Figure 4: Characteristic curves of 15 LLMs in 18 demand dimensions
In addition, by summarizing the SCC by calculating the ability score for each dimension, and then defining it as the x-value in the SCC with a probability of success of 0.5 (the point with the largest slope/information content) in the tradition of psychometrics, many insights were generated. These insights mainly include: 1. The overall ability of new LLMs is better than that of old LLMs, but this conclusion is not always true for all abilities; 2. Knowledge ability is mainly determined and limited by changes in model size and distillation process; 3. Reasoning, learning and abstraction, and social ability are improved in "reasoning" models; 4. The marginal benefit of the scaling law for non-reasoning models is decreasing.

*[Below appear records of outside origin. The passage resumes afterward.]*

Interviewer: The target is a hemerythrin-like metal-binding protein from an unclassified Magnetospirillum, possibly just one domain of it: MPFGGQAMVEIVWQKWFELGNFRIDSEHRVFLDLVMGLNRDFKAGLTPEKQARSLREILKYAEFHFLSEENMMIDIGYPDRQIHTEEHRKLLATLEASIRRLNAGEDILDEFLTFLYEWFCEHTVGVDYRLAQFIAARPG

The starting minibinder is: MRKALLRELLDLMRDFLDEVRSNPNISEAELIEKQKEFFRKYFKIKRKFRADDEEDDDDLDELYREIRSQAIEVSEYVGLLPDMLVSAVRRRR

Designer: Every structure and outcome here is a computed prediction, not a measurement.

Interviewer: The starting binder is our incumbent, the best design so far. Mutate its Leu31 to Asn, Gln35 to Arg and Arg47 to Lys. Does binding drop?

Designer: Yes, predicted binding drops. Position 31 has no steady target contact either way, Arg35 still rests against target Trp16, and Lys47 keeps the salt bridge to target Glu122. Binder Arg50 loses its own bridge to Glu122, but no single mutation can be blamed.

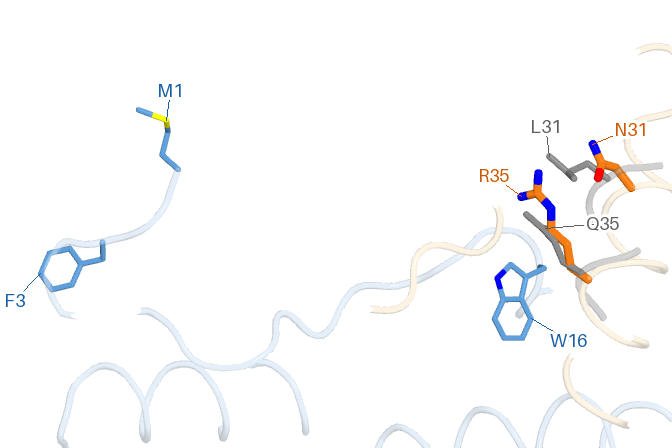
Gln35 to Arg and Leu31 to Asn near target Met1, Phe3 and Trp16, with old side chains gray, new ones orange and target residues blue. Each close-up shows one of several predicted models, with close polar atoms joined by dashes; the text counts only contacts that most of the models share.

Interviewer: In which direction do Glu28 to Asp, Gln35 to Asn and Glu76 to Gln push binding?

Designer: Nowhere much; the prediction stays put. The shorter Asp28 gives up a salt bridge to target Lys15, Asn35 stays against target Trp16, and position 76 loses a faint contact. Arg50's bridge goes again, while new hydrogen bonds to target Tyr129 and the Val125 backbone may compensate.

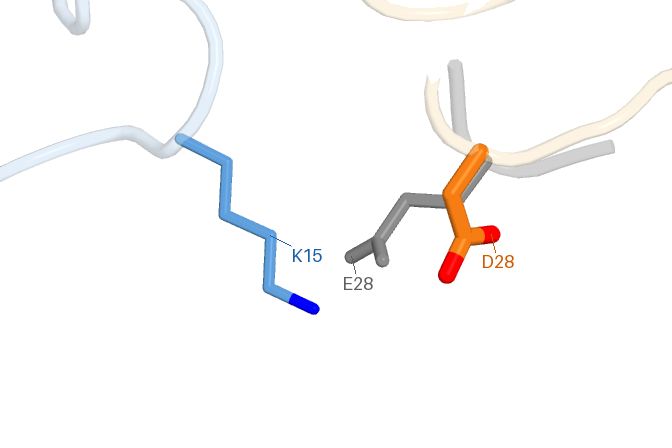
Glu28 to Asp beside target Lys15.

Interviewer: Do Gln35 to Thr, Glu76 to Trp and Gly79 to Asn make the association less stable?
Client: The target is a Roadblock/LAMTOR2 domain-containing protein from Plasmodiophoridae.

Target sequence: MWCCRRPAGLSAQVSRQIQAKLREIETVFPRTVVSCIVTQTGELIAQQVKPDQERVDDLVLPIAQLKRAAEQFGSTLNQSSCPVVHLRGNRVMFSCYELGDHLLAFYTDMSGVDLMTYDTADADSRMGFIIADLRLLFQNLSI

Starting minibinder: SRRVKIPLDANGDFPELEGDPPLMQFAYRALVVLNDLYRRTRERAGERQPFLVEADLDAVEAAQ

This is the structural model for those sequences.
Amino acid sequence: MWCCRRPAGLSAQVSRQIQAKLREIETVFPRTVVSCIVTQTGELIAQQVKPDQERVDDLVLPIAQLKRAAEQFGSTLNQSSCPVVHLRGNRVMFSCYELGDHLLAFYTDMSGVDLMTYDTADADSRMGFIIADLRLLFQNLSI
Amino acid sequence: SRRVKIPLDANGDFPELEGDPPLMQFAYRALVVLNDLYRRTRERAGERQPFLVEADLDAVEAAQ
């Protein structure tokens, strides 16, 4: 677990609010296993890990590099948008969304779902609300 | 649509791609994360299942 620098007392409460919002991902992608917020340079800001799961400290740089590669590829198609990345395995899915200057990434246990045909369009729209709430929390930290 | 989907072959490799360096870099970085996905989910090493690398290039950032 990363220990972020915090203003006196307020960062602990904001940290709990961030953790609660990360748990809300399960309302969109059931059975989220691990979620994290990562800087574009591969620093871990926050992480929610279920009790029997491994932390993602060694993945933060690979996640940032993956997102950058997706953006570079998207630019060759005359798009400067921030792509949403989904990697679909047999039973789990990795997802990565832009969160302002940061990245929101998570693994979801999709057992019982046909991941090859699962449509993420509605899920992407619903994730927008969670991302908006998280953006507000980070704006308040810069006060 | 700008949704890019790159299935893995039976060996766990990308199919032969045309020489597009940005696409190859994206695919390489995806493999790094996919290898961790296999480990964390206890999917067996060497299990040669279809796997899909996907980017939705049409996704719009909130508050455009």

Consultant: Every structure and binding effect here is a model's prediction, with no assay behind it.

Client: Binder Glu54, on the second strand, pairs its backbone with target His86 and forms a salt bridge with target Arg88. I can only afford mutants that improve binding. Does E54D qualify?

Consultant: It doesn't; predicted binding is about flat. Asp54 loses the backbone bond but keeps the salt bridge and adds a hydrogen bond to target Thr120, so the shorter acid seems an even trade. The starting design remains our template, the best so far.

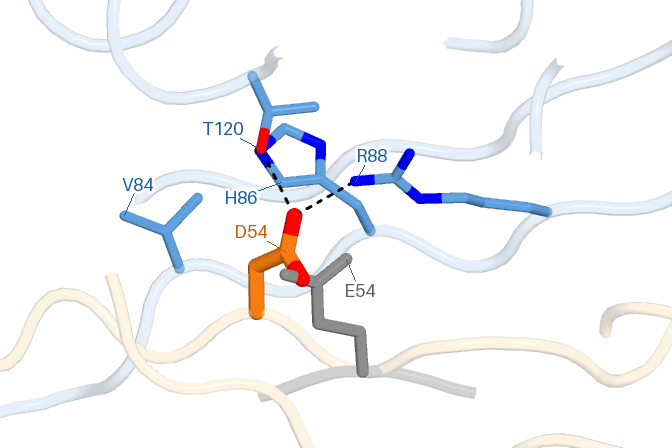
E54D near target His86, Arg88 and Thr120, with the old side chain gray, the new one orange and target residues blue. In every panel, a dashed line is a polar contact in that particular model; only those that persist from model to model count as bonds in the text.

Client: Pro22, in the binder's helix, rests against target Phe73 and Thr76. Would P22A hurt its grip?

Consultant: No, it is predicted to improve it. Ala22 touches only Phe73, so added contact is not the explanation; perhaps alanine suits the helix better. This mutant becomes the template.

3. Instance-level performance prediction model that is better than black box
The researchers used the demand level vector as input feature and trained a random forest classifier as an evaluator to predict the performance of LLMs in new task instances. Experiments show that the model achieves excellent prediction performance in both in-distribution and out-of-distribution data: in the prediction of the frontier model, the AUROC (Area Under the Receiver Operating Characteristic Curve) value is as high as 0.88, and the calibration error is close to perfect, which is significantly better than the black box baseline method based on GloVe word vectors and fine-tuning LLaMA-3.1-8B, especially on out-of-distribution data. This further verifies the scientific nature of this new paradigm.
At present, this method has been successfully applied to the evaluation of 15 mainstream LLMs. The research team plans to expand it to scenarios such as multimodality and embodied intelligence, providing a scientific and standardized evaluation infrastructure for artificial intelligence research and development, policy making, and security auditing.
This work has achieved a breakthrough in the synergy of explanatory power and predictive power for the first time, marking an important progress in the science of AI evaluation. By building a scalable collaborative community, this method will continue to promote the explainability and predictability of AI system performance and security, and provide key methodological support for addressing the evaluation challenges brought about by the rapid development of general AI.